Items listed in a dataset

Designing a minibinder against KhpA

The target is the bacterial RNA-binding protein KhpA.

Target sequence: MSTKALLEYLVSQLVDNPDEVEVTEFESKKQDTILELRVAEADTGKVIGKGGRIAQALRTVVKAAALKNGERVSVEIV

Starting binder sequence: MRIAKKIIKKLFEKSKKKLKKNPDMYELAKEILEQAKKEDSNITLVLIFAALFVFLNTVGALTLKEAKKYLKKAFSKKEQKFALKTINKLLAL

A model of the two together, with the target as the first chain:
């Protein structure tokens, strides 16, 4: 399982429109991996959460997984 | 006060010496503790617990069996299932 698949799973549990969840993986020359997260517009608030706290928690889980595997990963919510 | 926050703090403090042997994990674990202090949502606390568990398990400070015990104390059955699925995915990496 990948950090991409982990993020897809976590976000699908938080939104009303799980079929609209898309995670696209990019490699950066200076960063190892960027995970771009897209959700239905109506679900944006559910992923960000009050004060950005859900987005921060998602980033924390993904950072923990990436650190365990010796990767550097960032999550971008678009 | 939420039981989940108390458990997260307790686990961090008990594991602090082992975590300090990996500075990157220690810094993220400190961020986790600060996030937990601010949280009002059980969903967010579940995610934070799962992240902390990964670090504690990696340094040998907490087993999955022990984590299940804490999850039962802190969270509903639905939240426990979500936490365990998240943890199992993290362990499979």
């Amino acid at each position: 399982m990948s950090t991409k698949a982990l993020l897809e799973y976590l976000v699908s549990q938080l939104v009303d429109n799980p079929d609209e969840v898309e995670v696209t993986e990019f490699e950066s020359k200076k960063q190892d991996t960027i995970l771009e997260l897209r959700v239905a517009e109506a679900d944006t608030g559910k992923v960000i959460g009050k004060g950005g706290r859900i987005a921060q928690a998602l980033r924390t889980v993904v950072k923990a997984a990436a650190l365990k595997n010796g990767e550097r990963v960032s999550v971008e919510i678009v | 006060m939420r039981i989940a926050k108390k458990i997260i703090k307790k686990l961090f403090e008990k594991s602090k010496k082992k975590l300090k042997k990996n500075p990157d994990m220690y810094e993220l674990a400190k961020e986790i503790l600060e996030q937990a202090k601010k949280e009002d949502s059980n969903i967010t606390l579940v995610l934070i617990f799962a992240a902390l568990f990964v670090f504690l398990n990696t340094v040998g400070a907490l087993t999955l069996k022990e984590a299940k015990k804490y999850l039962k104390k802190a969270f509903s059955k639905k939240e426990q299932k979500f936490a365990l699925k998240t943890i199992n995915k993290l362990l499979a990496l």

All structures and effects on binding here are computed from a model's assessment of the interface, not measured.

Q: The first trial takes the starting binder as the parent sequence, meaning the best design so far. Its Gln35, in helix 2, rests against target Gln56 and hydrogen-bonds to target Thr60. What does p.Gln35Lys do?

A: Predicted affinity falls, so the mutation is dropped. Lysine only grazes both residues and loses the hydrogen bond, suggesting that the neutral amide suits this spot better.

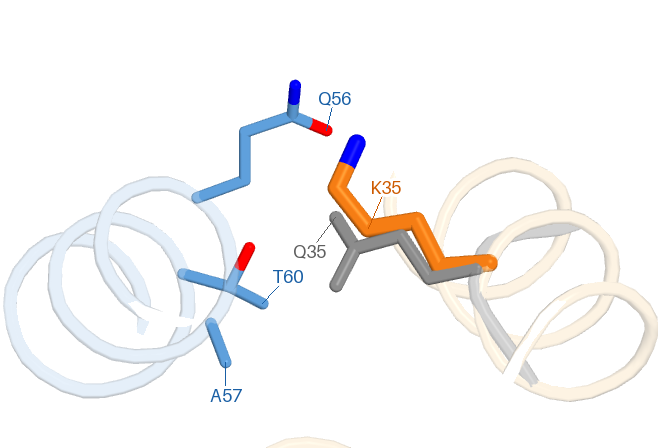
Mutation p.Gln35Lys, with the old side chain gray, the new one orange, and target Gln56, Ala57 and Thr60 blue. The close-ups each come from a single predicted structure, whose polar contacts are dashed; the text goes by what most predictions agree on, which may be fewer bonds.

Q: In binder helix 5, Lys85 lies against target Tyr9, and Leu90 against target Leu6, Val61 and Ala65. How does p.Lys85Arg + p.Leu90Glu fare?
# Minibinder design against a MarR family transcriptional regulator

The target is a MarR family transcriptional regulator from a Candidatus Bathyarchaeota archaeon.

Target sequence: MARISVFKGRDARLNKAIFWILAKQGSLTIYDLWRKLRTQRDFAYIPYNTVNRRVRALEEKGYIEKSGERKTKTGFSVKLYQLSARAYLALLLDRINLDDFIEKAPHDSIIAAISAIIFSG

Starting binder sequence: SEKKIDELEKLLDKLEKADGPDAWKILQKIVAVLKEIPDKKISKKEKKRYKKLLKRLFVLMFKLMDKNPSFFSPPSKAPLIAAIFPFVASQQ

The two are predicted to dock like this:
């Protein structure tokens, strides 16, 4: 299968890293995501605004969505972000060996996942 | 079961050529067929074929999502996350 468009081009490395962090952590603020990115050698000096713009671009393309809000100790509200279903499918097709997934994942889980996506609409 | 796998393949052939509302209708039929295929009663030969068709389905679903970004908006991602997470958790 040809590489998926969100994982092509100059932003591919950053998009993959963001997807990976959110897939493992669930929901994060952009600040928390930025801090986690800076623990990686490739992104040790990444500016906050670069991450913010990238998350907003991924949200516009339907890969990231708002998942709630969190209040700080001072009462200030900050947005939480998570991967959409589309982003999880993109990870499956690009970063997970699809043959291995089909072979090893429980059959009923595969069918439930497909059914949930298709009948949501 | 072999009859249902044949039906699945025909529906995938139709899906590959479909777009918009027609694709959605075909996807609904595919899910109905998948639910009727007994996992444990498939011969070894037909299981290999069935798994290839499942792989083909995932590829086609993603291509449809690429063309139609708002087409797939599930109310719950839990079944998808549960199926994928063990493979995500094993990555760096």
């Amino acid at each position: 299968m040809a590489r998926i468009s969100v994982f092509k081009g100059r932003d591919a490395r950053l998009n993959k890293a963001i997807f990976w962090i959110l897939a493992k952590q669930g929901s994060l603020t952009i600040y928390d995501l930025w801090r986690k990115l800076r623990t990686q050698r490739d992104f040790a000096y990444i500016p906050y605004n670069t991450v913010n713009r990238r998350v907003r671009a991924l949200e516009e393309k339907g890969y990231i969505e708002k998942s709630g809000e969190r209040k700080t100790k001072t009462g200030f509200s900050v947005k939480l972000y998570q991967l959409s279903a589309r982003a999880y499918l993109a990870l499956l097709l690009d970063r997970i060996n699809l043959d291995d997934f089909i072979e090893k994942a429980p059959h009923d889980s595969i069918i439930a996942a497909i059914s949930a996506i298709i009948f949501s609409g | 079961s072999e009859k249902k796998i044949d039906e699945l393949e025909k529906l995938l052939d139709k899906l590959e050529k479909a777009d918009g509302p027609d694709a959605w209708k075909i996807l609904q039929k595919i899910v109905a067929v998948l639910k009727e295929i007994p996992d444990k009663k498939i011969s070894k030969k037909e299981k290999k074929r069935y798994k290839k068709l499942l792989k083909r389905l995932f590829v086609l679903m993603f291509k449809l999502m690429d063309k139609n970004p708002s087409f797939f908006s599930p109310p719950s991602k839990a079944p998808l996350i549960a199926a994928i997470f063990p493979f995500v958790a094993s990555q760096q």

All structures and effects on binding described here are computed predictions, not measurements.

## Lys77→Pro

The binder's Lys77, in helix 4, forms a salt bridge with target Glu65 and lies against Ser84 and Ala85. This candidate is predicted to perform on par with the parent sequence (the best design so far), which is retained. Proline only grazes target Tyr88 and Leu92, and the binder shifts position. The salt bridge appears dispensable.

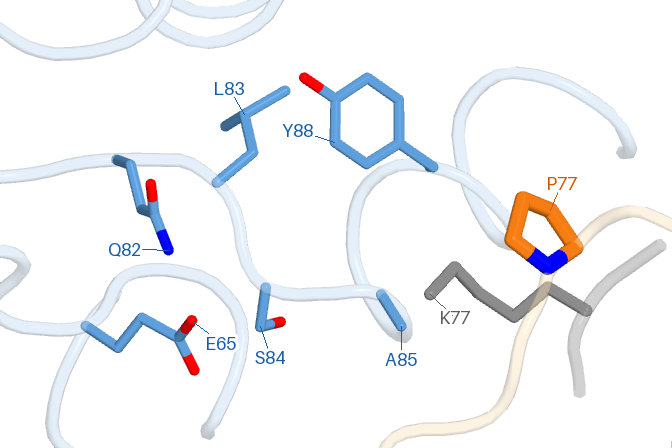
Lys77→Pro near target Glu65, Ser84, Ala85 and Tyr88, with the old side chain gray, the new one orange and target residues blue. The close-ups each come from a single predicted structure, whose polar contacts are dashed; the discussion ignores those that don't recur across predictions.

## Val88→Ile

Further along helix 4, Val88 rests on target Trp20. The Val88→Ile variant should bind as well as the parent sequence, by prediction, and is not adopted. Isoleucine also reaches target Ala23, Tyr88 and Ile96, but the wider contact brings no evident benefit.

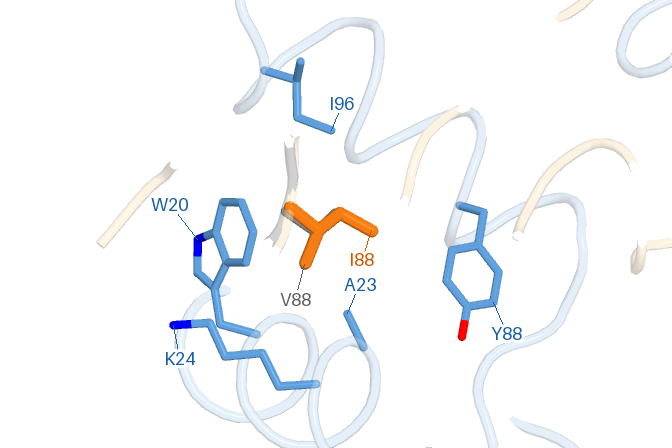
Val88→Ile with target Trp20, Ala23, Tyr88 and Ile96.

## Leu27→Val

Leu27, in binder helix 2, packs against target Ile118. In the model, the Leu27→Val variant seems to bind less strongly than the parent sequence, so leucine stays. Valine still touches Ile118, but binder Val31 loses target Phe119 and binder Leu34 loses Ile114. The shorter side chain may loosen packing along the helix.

**YOUR OBJECTIVE**. An exact copy of the lines above between the line holding "Mutation p.Gln35Lys, with" and the line holding "16, 4: 299968890293995501605004969505972000060996996942", inclusive, is the whole answer.

**YOUR SOLUTION**.
Mutation p.Gln35Lys, with the old side chain gray, the new one orange, and target Gln56, Ala57 and Thr60 blue. The close-ups each come from a single predicted structure, whose polar contacts are dashed; the text goes by what most predictions agree on, which may be fewer bonds.

Q: In binder helix 5, Lys85 lies against target Tyr9, and Leu90 against target Leu6, Val61 and Ala65. How does p.Lys85Arg + p.Leu90Glu fare?
# Minibinder design against a MarR family transcriptional regulator

The target is a MarR family transcriptional regulator from a Candidatus Bathyarchaeota archaeon.

Target sequence: MARISVFKGRDARLNKAIFWILAKQGSLTIYDLWRKLRTQRDFAYIPYNTVNRRVRALEEKGYIEKSGERKTKTGFSVKLYQLSARAYLALLLDRINLDDFIEKAPHDSIIAAISAIIFSG

Starting binder sequence: SEKKIDELEKLLDKLEKADGPDAWKILQKIVAVLKEIPDKKISKKEKKRYKKLLKRLFVLMFKLMDKNPSFFSPPSKAPLIAAIFPFVASQQ

The two are predicted to dock like this:
């Protein structure tokens, strides 16, 4: 299968890293995501605004969505972000060996996942 | 079961050529067929074929999502996350 468009081009490395962090952590603020990115050698000096713009671009393309809000100790509200279903499918097709997934994942889980996506609409 | 796998393949052939509302209708039929295929009663030969068709389905679903970004908006991602997470958790 040809590489998926969100994982092509100059932003591919950053998009993959963001997807990976959110897939493992669930929901994060952009600040928390930025801090986690800076623990990686490739992104040790990444500016906050670069991450913010990238998350907003991924949200516009339907890969990231708002998942709630969190209040700080001072009462200030900050947005939480998570991967959409589309982003999880993109990870499956690009970063997970699809043959291995089909072979090893429980059959009923595969069918439930497909059914949930298709009948949501 | 072999009859249902044949039906699945025909529906995938139709899906590959479909777009918009027609694709959605075909996807609904595919899910109905998948639910009727007994996992444990498939011969070894037909299981290999069935798994290839499942792989083909995932590829086609993603291509449809690429063309139609708002087409797939599930109310719950839990079944998808549960199926994928063990493979995500094993990555760096």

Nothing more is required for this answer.